7. Przeprowadzka

120 6 4
                                    

- Trochę duża kwota mieszkania co prawda ale mieszkam, prawie w centrum Paryża z ładnym widokiem, a za widok trzeba płacić.- zaczęła Camille
- tak to oczywiste
- co ty na to żeby teraz pojechać do hotelu i zabrać twoje rzeczy?
- jeżeli masz czas to pewnie- wstaliśmy od stolika i za chwilę byłyśmy już przy samochodzie Camille.
- teraz będziesz miała trochę łatwiej, bo jak będziemy mieć te same zmiany to będziemy wracać razem autem po pracy.
- oczywiście, ja co prawda mam prawo jazdy ale samochodu nie.
- o to będziemy się zmieniać kierownicą- zaśmiała się Camille,
- koniecznie haha.

Po przyjeździe, spakowałam wszystkie swoje ciuchy i niepotrzebne kosmetyki.
Gdy już zapakowałam wszystko do samochodu Camille, ustaliliśmy że Camille mi to rozpakuje w pokoju a jutro razem pojedziemy już do NASZEGO mieszkania.
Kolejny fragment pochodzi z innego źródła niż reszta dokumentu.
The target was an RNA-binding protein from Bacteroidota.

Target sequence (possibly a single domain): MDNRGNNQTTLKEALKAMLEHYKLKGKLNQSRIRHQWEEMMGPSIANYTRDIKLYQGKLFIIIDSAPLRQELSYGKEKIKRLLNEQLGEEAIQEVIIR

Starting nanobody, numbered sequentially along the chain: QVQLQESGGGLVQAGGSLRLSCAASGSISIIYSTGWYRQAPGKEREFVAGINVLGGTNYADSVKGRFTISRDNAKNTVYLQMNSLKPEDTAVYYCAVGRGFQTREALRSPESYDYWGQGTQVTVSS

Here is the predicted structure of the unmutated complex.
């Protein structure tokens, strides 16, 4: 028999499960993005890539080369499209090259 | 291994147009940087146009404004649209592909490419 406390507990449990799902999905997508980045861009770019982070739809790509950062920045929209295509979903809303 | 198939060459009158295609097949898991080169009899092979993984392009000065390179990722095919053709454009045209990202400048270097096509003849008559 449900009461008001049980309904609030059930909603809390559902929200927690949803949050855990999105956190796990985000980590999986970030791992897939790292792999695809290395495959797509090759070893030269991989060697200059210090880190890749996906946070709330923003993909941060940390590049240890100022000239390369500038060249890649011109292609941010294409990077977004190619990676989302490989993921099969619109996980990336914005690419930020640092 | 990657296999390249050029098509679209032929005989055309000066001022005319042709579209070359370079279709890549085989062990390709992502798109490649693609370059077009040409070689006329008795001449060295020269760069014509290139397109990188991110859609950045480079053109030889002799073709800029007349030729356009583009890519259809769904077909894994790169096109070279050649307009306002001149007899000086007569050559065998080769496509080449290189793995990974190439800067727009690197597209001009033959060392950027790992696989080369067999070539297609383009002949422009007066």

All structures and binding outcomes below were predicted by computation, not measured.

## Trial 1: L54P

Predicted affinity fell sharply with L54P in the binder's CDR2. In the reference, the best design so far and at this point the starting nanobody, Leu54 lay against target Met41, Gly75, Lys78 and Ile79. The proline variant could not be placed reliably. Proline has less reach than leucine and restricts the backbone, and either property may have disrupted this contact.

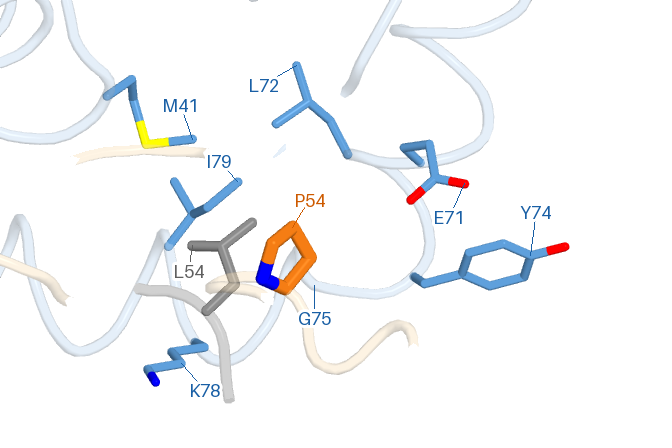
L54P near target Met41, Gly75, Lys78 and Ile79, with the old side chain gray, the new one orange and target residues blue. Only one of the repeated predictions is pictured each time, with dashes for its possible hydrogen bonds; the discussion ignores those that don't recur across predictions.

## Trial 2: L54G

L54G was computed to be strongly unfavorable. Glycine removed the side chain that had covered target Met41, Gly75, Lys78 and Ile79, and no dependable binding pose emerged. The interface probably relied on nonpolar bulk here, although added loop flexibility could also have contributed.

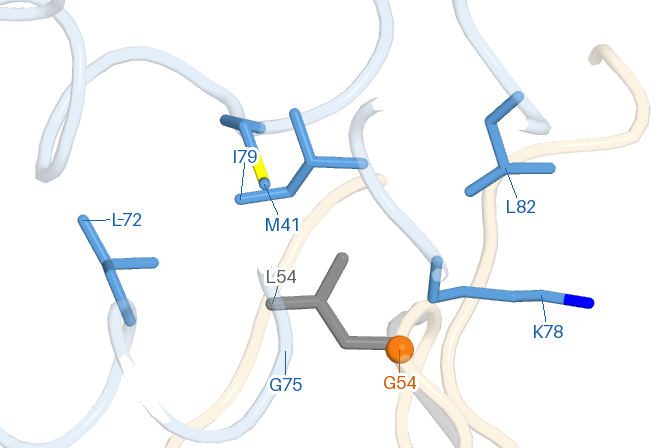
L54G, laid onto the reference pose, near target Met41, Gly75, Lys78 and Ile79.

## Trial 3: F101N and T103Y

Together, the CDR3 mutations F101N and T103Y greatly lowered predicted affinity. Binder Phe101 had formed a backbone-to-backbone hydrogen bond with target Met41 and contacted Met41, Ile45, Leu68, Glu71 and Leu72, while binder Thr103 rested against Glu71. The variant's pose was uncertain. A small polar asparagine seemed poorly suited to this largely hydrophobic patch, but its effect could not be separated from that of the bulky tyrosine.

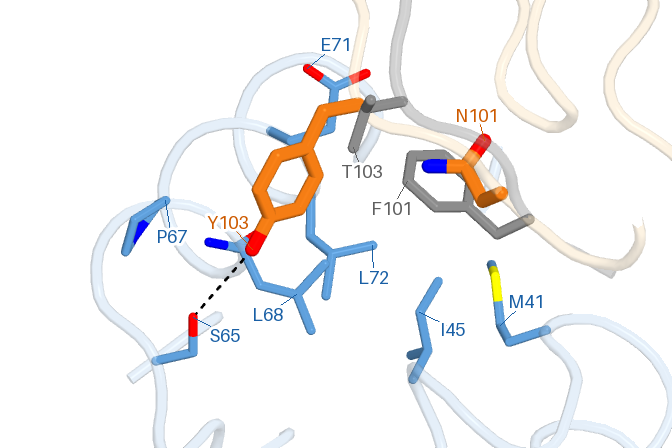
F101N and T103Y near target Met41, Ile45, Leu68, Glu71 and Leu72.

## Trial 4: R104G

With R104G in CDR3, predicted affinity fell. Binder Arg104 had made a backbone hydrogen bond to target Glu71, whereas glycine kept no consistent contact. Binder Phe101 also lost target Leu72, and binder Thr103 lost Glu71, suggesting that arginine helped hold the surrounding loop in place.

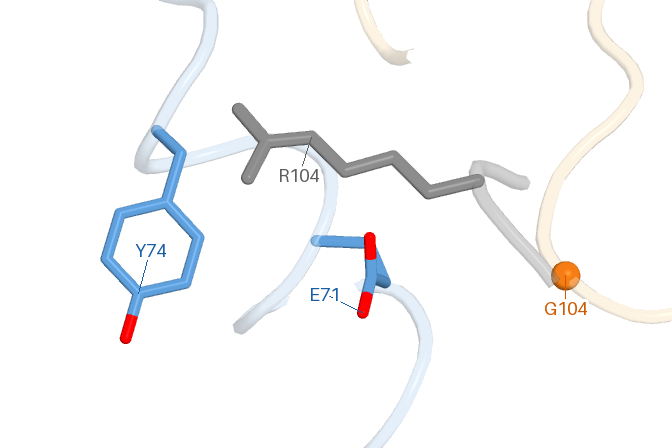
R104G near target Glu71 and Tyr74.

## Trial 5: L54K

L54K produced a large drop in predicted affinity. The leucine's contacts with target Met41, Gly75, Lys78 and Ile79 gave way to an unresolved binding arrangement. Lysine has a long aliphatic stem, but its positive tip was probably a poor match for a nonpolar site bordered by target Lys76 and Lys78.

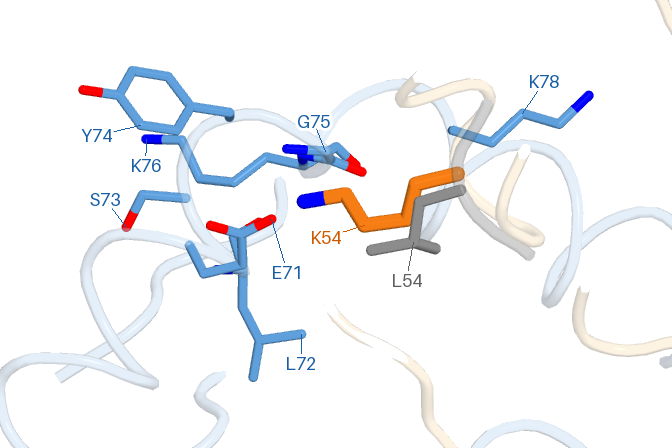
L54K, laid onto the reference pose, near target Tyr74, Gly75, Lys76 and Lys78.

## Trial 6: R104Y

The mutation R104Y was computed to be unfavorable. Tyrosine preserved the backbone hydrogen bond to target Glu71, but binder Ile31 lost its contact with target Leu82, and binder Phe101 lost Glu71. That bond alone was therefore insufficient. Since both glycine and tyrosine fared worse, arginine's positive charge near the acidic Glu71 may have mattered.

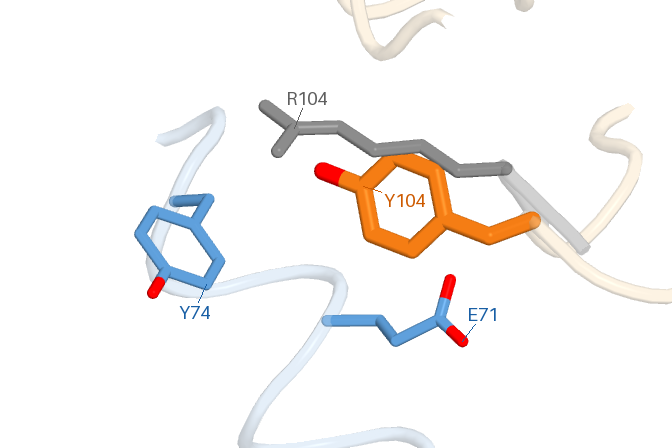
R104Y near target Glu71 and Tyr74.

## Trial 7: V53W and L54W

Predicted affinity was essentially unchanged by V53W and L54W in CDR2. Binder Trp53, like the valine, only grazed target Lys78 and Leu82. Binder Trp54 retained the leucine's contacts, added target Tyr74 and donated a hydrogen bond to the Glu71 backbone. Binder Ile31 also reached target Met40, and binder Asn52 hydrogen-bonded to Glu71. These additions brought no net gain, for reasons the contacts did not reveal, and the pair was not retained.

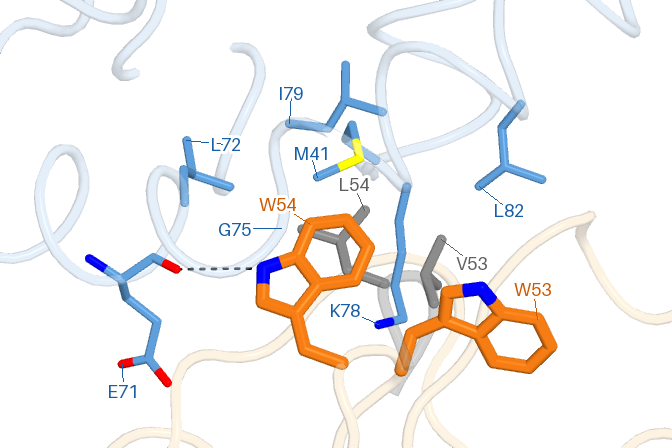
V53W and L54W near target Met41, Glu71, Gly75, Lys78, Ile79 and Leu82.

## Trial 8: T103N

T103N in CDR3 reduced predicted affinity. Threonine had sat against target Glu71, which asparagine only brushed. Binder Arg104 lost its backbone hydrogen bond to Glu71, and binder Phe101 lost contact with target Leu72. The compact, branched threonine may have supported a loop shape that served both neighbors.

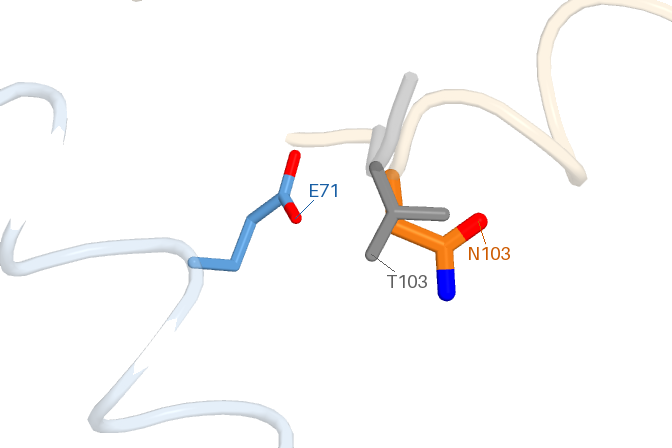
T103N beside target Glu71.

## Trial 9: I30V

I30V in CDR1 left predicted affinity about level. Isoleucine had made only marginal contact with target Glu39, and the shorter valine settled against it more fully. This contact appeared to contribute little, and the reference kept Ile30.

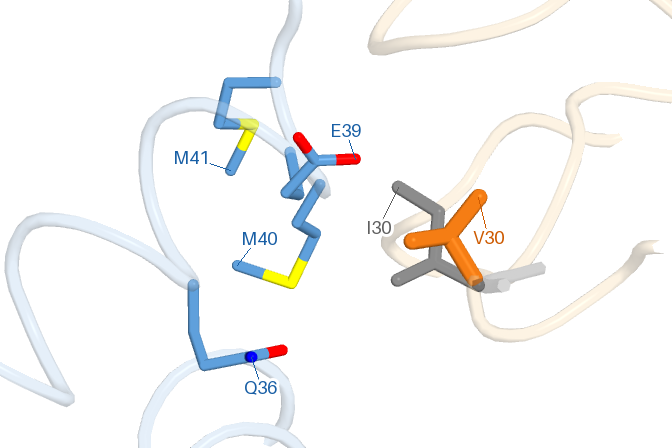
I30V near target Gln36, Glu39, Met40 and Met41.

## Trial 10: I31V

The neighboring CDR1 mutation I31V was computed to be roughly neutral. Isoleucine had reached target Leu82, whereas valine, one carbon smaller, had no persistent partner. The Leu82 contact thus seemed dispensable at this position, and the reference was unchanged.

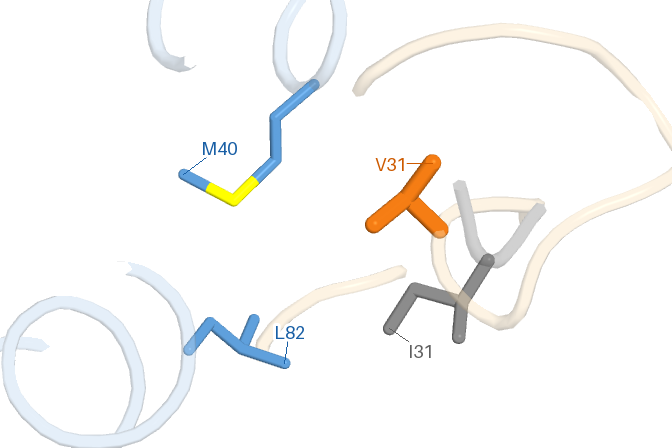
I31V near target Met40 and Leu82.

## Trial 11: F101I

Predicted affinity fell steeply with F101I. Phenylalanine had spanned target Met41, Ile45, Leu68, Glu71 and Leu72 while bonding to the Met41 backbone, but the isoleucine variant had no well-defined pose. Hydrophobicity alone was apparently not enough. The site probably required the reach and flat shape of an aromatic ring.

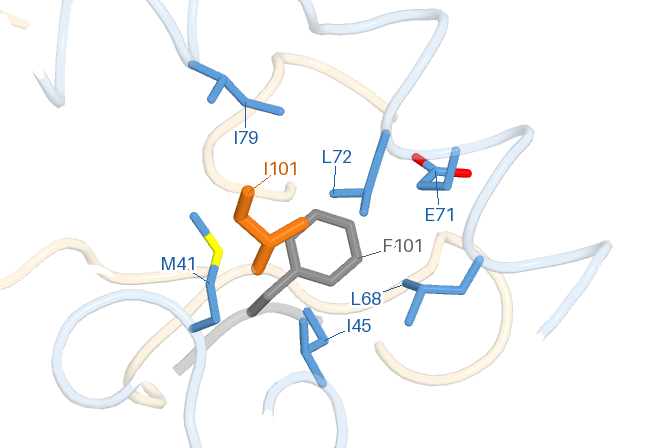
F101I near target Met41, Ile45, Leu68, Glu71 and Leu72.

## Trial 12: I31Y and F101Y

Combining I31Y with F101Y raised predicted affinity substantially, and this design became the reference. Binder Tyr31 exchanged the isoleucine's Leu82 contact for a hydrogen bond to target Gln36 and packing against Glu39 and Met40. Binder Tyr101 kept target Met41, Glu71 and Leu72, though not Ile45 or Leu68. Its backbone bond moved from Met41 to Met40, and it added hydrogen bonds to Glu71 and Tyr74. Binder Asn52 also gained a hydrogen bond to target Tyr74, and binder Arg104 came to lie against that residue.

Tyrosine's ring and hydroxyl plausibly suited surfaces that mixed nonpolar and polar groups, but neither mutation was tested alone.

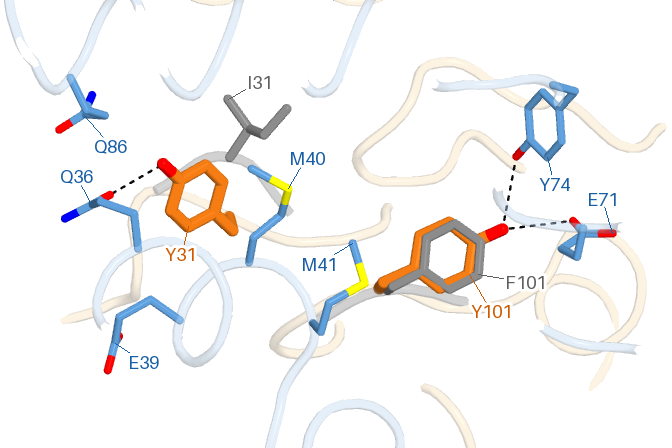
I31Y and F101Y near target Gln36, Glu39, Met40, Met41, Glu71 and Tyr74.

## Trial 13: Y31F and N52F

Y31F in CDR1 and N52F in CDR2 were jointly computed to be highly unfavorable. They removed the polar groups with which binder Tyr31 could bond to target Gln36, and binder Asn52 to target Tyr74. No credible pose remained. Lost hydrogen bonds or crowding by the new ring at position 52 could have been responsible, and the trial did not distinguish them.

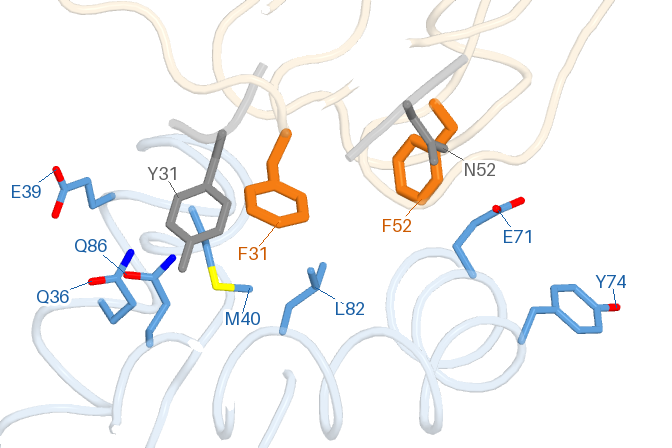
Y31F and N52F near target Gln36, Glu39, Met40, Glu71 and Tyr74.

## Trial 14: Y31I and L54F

Pożegnałam się z Camille i poszłam coś zjeść.
Po powrocie wróciłam do swojego pokoju, poszłam się odświeżyć, ubrać w piżamę, jeszcze trochę posprzątałam wiedząc że jutro opuszczę to miejsce.
Kładąc się do łóżka weszłam na social media, gdzie ostatnio jestem bardziej aktywna, zwłaszcza na Instagramie, gdzie na bieżąco wstawiam story oraz zdjęcia z Paryża, gdy weszłam już na swój profil zobaczyłam że na Instagramie już wbiłam 3000 obserwujących, miałam kilka nieodczytanych wiadomości postanowiłam zobaczyć były to osoby które wypytywały o życie w Paryżu, czy mieszkam itp, podpisaniu kilku wiadomości odczułam zmęczenie, wtedy tylko zasnęłam.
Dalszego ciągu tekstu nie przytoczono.